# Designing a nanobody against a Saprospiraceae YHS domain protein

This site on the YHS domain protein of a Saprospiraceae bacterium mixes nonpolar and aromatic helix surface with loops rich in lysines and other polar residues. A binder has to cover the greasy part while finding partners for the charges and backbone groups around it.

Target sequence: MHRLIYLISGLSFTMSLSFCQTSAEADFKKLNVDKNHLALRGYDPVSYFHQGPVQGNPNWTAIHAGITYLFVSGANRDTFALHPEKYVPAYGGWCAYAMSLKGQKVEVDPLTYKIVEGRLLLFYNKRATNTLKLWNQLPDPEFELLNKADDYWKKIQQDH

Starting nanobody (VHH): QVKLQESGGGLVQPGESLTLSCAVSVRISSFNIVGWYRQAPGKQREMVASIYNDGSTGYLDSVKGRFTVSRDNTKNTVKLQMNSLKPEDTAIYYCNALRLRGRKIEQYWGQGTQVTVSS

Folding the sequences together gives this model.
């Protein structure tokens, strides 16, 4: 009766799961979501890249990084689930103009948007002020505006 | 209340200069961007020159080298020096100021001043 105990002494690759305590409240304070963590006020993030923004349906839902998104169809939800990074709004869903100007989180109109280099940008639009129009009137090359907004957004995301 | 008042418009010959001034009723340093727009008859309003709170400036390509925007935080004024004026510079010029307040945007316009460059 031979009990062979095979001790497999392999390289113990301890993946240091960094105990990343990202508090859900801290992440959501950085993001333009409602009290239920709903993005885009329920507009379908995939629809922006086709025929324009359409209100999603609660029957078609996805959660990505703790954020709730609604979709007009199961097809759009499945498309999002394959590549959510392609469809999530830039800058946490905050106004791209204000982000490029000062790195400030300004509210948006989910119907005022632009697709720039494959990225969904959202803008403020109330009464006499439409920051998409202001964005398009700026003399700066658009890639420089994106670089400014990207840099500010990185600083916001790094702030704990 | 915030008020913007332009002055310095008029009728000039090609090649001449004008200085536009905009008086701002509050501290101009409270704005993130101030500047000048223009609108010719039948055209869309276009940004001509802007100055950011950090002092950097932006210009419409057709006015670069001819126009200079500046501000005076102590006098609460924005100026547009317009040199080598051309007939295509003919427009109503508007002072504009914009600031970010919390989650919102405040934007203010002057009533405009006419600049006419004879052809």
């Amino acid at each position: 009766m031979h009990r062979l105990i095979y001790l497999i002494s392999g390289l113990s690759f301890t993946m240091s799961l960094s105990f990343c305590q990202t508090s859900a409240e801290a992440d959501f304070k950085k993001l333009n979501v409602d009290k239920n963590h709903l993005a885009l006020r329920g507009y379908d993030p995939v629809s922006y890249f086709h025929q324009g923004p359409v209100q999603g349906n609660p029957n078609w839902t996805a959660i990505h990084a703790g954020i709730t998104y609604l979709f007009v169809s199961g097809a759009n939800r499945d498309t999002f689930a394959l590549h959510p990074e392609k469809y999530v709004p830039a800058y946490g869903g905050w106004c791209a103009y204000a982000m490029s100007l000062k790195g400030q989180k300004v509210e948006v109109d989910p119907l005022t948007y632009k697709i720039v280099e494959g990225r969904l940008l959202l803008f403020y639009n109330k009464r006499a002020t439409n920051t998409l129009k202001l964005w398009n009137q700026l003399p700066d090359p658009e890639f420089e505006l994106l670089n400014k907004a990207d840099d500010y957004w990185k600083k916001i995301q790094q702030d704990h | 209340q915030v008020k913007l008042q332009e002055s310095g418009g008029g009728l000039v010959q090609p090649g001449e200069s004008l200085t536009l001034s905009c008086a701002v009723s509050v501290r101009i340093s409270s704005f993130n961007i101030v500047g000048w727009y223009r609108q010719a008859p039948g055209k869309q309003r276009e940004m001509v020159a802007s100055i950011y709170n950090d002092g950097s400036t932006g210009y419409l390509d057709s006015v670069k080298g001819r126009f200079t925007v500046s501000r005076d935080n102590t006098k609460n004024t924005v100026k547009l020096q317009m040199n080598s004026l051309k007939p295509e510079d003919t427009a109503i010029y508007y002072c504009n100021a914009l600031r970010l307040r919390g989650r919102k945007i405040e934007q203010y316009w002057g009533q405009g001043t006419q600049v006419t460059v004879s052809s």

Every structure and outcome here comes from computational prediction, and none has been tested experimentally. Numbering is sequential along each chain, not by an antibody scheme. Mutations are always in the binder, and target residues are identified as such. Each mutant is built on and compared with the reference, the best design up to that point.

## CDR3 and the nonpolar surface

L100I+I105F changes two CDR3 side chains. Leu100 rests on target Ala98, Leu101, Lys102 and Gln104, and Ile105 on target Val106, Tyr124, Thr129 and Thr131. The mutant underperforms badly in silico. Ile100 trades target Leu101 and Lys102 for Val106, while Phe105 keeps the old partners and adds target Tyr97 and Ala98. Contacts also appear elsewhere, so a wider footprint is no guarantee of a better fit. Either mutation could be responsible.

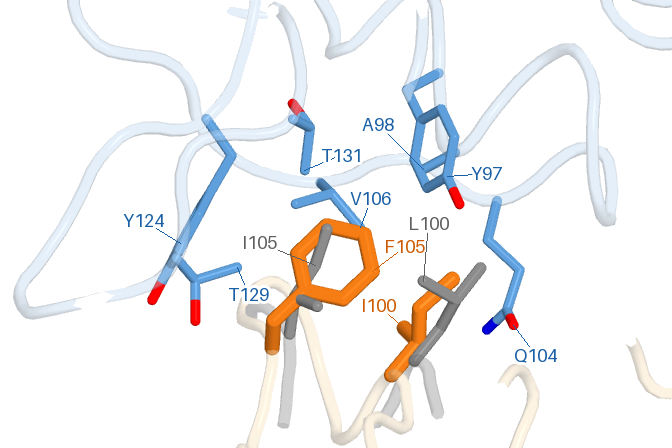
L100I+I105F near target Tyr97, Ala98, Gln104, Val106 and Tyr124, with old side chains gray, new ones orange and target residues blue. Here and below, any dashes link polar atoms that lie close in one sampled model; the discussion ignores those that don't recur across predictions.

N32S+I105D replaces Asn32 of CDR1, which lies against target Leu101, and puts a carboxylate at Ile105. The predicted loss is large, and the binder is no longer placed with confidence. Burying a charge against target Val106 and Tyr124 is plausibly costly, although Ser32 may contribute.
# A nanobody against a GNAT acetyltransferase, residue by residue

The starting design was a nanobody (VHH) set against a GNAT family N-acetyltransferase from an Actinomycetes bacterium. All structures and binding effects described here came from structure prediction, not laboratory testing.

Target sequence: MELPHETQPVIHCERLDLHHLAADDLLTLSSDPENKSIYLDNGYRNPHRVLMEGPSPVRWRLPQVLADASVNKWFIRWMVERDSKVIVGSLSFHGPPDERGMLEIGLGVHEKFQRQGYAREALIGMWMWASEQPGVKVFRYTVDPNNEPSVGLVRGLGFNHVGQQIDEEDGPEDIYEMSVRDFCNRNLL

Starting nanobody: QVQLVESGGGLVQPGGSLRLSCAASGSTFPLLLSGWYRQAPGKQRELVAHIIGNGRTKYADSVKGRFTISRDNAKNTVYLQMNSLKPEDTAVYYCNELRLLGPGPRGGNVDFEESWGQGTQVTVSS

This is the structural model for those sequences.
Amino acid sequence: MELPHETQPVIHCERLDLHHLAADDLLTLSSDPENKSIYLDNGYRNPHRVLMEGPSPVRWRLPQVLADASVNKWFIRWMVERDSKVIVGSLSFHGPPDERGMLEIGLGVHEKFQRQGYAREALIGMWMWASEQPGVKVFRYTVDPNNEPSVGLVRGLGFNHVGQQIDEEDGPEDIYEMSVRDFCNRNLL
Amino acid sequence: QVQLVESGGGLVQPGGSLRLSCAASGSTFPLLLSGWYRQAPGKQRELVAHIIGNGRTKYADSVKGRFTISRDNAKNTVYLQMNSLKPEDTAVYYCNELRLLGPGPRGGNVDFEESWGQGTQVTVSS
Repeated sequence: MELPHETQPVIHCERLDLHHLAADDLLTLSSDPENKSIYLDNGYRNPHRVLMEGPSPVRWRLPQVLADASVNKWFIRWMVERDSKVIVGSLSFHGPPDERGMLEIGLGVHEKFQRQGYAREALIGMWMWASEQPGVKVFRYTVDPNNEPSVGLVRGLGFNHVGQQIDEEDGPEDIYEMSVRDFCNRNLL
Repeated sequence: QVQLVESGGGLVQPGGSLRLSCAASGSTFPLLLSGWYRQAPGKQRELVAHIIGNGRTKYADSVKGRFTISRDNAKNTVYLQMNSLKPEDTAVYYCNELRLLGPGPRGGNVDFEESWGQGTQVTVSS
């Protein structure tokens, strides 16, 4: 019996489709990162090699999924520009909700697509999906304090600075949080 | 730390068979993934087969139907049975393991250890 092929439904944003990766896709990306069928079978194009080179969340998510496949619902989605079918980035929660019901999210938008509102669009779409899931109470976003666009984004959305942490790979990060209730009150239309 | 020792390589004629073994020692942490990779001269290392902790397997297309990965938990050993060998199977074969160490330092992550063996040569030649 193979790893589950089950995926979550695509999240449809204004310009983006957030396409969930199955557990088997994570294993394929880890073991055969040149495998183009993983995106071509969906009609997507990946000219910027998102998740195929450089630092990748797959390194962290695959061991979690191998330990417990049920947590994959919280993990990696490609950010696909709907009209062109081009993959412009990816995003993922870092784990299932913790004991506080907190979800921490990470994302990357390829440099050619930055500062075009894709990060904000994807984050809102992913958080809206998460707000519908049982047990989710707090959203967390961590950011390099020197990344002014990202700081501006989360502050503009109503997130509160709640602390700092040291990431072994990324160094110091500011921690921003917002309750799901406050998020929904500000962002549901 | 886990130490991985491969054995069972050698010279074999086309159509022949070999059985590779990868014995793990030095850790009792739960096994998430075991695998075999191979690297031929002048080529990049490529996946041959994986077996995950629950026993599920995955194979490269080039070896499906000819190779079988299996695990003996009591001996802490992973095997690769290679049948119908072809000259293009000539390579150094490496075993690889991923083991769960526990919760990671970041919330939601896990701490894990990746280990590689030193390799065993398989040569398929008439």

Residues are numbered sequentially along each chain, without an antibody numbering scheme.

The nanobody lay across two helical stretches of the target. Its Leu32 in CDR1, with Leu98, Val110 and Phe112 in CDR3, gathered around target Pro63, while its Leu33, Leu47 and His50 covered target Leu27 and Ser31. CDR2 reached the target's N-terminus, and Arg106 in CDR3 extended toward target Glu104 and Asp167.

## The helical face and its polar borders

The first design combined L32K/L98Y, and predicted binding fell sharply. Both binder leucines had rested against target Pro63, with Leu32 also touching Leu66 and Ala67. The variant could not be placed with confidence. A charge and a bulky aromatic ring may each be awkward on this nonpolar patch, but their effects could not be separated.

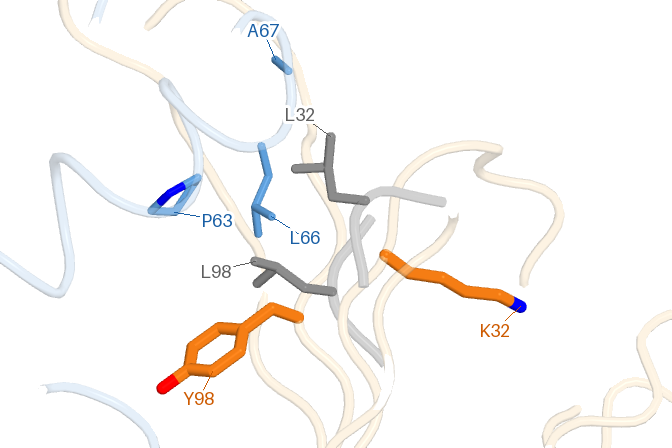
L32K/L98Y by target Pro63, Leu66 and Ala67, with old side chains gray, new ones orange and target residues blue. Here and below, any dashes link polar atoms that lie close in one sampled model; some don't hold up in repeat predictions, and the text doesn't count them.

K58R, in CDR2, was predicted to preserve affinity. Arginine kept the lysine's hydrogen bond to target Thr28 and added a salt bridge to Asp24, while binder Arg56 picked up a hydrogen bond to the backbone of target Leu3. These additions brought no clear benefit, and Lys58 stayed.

•••••

● What this task involves:
All that is wanted is a faithful reproduction of the line above with "Residues are numbered", the line with "## The helical face and its polar borders", and every line in between.

● Task answer:
Residues are numbered sequentially along each chain, without an antibody numbering scheme.

The nanobody lay across two helical stretches of the target. Its Leu32 in CDR1, with Leu98, Val110 and Phe112 in CDR3, gathered around target Pro63, while its Leu33, Leu47 and His50 covered target Leu27 and Ser31. CDR2 reached the target's N-terminus, and Arg106 in CDR3 extended toward target Glu104 and Asp167.

## The helical face and its polar borders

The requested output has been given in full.